EXERCISE:
Down to the last line, print the entries below exactly, and keep every picture out of the copy.

INFORMATION GIVEN:
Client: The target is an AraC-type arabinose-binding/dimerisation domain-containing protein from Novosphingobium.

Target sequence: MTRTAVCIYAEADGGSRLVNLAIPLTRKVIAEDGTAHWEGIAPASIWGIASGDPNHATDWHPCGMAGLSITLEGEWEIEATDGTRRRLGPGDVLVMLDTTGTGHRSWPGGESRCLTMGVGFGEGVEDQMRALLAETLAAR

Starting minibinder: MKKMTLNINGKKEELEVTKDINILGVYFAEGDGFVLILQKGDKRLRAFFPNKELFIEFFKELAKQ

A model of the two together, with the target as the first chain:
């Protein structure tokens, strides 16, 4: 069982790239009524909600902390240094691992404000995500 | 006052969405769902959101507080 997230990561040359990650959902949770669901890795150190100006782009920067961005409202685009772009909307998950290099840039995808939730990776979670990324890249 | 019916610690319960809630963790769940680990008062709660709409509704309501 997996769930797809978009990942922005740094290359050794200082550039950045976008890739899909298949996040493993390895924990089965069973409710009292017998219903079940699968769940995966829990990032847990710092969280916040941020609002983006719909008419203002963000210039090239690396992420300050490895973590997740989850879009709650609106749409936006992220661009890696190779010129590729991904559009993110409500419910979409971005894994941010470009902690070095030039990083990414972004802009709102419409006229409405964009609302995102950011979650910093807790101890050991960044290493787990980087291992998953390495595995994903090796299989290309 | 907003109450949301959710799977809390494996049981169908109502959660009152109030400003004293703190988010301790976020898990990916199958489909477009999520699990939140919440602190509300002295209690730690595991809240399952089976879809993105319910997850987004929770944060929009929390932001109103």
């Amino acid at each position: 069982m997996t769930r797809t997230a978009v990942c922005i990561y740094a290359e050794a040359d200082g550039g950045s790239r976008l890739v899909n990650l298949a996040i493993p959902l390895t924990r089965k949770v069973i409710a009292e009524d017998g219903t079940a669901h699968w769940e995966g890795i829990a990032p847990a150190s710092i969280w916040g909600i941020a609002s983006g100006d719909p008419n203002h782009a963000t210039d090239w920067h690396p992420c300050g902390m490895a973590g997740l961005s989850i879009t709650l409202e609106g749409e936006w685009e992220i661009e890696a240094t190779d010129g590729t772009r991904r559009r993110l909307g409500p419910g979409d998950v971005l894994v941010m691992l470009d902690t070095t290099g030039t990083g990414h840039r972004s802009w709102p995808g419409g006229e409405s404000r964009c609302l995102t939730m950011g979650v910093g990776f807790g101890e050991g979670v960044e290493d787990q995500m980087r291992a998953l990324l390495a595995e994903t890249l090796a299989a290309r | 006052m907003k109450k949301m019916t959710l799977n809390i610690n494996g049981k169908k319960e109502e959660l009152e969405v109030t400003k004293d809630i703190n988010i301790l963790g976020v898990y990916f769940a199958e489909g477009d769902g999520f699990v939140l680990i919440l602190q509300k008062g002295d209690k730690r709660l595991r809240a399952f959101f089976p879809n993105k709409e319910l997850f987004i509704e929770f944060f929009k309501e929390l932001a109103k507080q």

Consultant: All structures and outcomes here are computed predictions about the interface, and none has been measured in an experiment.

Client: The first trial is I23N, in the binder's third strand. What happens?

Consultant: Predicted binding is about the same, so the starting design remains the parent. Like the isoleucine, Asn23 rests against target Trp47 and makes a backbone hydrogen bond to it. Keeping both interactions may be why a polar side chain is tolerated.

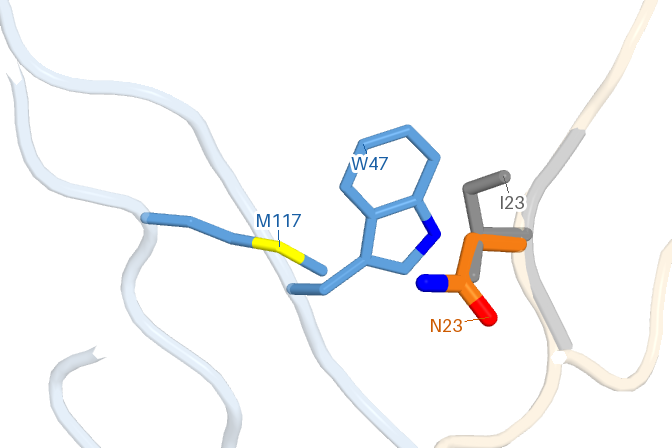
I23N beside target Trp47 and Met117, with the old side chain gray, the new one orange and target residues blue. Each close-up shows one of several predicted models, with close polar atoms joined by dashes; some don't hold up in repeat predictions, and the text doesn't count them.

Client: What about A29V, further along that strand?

ANSWER TO THE EXERCISE:
Client: The target is an AraC-type arabinose-binding/dimerisation domain-containing protein from Novosphingobium.

Target sequence: MTRTAVCIYAEADGGSRLVNLAIPLTRKVIAEDGTAHWEGIAPASIWGIASGDPNHATDWHPCGMAGLSITLEGEWEIEATDGTRRRLGPGDVLVMLDTTGTGHRSWPGGESRCLTMGVGFGEGVEDQMRALLAETLAAR

Starting minibinder: MKKMTLNINGKKEELEVTKDINILGVYFAEGDGFVLILQKGDKRLRAFFPNKELFIEFFKELAKQ

A model of the two together, with the target as the first chain:
């Protein structure tokens, strides 16, 4: 069982790239009524909600902390240094691992404000995500 | 006052969405769902959101507080 997230990561040359990650959902949770669901890795150190100006782009920067961005409202685009772009909307998950290099840039995808939730990776979670990324890249 | 019916610690319960809630963790769940680990008062709660709409509704309501 997996769930797809978009990942922005740094290359050794200082550039950045976008890739899909298949996040493993390895924990089965069973409710009292017998219903079940699968769940995966829990990032847990710092969280916040941020609002983006719909008419203002963000210039090239690396992420300050490895973590997740989850879009709650609106749409936006992220661009890696190779010129590729991904559009993110409500419910979409971005894994941010470009902690070095030039990083990414972004802009709102419409006229409405964009609302995102950011979650910093807790101890050991960044290493787990980087291992998953390495595995994903090796299989290309 | 907003109450949301959710799977809390494996049981169908109502959660009152109030400003004293703190988010301790976020898990990916199958489909477009999520699990939140919440602190509300002295209690730690595991809240399952089976879809993105319910997850987004929770944060929009929390932001109103």
């Amino acid at each position: 069982m997996t769930r797809t997230a978009v990942c922005i990561y740094a290359e050794a040359d200082g550039g950045s790239r976008l890739v899909n990650l298949a996040i493993p959902l390895t924990r089965k949770v069973i409710a009292e009524d017998g219903t079940a669901h699968w769940e995966g890795i829990a990032p847990a150190s710092i969280w916040g909600i941020a609002s983006g100006d719909p008419n203002h782009a963000t210039d090239w920067h690396p992420c300050g902390m490895a973590g997740l961005s989850i879009t709650l409202e609106g749409e936006w685009e992220i661009e890696a240094t190779d010129g590729t772009r991904r559009r993110l909307g409500p419910g979409d998950v971005l894994v941010m691992l470009d902690t070095t290099g030039t990083g990414h840039r972004s802009w709102p995808g419409g006229e409405s404000r964009c609302l995102t939730m950011g979650v910093g990776f807790g101890e050991g979670v960044e290493d787990q995500m980087r291992a998953l990324l390495a595995e994903t890249l090796a299989a290309r | 006052m907003k109450k949301m019916t959710l799977n809390i610690n494996g049981k169908k319960e109502e959660l009152e969405v109030t400003k004293d809630i703190n988010i301790l963790g976020v898990y990916f769940a199958e489909g477009d769902g999520f699990v939140l680990i919440l602190q509300k008062g002295d209690k730690r709660l595991r809240a399952f959101f089976p879809n993105k709409e319910l997850f987004i509704e929770f944060f929009k309501e929390l932001a109103k507080q």

Consultant: All structures and outcomes here are computed predictions about the interface, and none has been measured in an experiment.

Client: The first trial is I23N, in the binder's third strand. What happens?

Consultant: Predicted binding is about the same, so the starting design remains the parent. Like the isoleucine, Asn23 rests against target Trp47 and makes a backbone hydrogen bond to it. Keeping both interactions may be why a polar side chain is tolerated.

I23N beside target Trp47 and Met117, with the old side chain gray, the new one orange and target residues blue. Each close-up shows one of several predicted models, with close polar atoms joined by dashes; some don't hold up in repeat predictions, and the text doesn't count them.

Client: What about A29V, further along that strand?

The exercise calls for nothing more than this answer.